→ **Supplied information**
::::::::::

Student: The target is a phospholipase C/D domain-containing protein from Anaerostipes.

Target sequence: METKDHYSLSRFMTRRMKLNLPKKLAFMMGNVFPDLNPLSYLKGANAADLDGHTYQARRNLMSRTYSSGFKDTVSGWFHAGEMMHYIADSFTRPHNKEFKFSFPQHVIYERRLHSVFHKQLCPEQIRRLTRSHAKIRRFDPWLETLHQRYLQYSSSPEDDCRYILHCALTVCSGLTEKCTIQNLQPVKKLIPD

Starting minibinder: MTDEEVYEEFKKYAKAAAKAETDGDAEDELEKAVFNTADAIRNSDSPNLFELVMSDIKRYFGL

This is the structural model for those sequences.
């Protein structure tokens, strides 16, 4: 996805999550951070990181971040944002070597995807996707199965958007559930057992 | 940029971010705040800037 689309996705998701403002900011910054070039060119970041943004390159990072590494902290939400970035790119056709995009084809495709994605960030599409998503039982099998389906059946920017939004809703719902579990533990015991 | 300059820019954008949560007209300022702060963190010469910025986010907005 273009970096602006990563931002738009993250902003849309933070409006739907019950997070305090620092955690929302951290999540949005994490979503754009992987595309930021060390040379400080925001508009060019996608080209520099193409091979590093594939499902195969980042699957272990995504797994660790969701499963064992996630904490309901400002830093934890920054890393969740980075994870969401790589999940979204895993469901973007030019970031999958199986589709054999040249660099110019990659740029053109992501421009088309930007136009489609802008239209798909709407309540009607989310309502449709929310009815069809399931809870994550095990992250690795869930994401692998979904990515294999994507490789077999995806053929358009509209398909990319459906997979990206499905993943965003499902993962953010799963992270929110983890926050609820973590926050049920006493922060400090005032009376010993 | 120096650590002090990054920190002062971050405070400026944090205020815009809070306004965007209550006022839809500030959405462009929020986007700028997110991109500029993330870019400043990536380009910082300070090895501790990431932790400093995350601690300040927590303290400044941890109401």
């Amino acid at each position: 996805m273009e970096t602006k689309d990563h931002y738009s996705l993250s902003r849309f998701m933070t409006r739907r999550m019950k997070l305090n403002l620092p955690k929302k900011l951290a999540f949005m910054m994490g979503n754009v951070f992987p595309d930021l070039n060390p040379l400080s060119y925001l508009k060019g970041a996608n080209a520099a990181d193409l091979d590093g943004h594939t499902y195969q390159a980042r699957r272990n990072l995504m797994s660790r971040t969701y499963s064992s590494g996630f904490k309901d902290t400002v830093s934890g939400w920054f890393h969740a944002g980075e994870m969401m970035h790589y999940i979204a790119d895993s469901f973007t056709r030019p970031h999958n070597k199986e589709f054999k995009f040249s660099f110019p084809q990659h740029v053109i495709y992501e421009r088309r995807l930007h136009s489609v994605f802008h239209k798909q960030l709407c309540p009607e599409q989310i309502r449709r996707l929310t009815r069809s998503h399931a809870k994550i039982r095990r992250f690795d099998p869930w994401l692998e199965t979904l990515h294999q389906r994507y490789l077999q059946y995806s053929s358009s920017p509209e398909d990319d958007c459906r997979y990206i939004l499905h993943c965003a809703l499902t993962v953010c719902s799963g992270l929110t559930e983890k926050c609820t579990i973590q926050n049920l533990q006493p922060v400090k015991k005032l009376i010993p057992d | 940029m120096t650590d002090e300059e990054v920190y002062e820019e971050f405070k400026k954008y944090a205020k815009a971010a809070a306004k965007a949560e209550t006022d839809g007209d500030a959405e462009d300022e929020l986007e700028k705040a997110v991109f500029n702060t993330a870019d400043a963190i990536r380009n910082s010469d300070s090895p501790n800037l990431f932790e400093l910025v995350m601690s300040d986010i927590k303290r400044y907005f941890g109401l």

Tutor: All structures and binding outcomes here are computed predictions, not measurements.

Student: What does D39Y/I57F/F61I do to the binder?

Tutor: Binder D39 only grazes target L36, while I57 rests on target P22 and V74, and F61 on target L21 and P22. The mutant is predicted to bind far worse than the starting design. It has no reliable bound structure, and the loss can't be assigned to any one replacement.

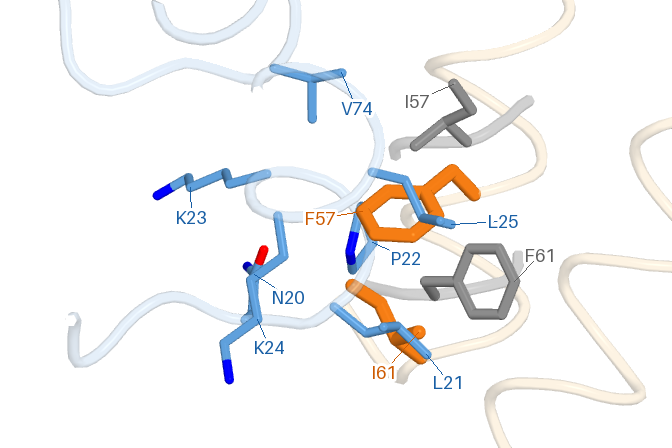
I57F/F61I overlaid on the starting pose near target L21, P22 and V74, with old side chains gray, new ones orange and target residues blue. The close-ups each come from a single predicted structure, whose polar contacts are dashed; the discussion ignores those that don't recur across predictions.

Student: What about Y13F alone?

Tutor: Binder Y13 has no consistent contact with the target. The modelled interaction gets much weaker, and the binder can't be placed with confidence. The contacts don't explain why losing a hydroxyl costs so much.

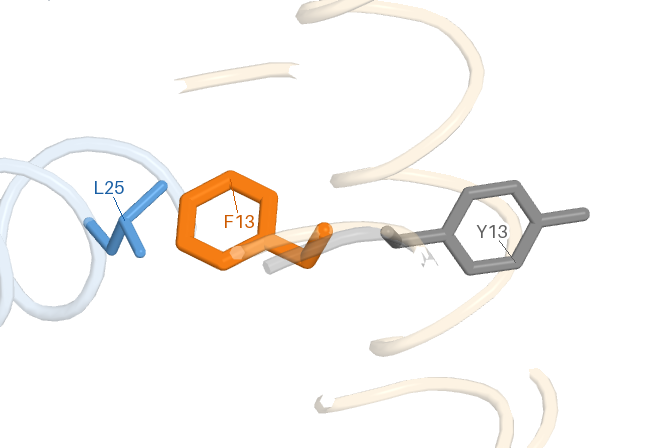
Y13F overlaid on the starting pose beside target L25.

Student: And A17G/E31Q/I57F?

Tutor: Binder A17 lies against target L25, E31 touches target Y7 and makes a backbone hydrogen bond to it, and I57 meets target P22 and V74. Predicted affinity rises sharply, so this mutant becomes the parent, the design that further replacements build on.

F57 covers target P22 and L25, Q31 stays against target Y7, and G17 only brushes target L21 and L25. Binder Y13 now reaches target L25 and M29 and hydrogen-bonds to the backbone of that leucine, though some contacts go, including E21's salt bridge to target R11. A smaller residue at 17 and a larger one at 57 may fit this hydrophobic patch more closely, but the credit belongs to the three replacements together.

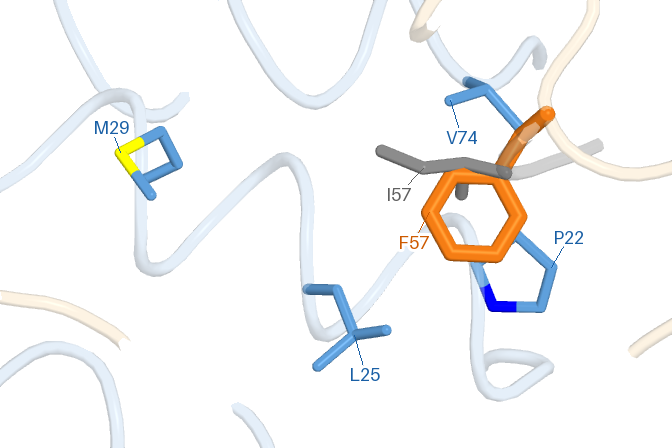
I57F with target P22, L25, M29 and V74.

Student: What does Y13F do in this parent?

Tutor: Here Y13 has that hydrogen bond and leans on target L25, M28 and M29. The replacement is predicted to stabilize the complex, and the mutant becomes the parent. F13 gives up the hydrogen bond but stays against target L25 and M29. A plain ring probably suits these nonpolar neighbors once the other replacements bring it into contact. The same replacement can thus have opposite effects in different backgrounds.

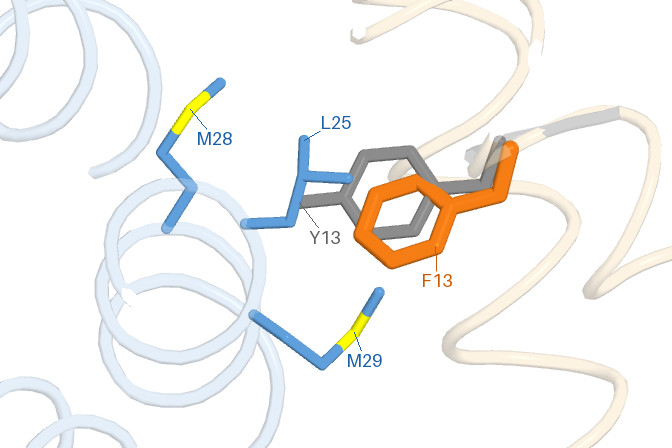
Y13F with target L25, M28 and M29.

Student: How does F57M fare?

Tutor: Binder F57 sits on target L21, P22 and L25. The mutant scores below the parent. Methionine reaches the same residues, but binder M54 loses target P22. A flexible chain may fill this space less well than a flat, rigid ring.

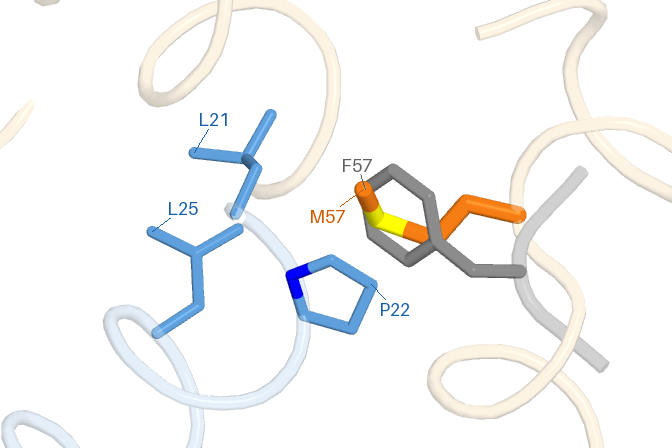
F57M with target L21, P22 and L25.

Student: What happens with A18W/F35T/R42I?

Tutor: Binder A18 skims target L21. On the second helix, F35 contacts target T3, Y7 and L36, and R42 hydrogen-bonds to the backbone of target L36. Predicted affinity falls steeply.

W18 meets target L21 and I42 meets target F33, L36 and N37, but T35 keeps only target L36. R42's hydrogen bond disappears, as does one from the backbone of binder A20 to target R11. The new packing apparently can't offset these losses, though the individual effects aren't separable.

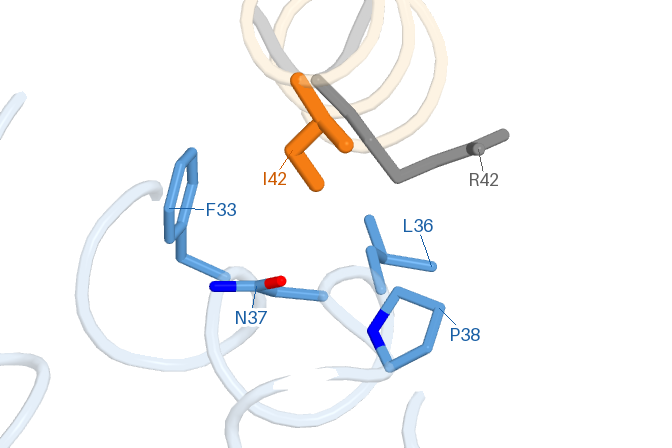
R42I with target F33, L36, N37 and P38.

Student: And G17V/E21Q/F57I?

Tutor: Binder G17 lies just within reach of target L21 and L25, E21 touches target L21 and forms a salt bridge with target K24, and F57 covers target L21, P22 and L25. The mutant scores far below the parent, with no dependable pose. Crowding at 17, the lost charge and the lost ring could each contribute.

::::::::::

The expected output is the exact run of lines from the start of the entries through the line with "This is the", inclusive.

Student: The target is a phospholipase C/D domain-containing protein from Anaerostipes.

Target sequence: METKDHYSLSRFMTRRMKLNLPKKLAFMMGNVFPDLNPLSYLKGANAADLDGHTYQARRNLMSRTYSSGFKDTVSGWFHAGEMMHYIADSFTRPHNKEFKFSFPQHVIYERRLHSVFHKQLCPEQIRRLTRSHAKIRRFDPWLETLHQRYLQYSSSPEDDCRYILHCALTVCSGLTEKCTIQNLQPVKKLIPD

Starting minibinder: MTDEEVYEEFKKYAKAAAKAETDGDAEDELEKAVFNTADAIRNSDSPNLFELVMSDIKRYFGL

This is the structural model for those sequences.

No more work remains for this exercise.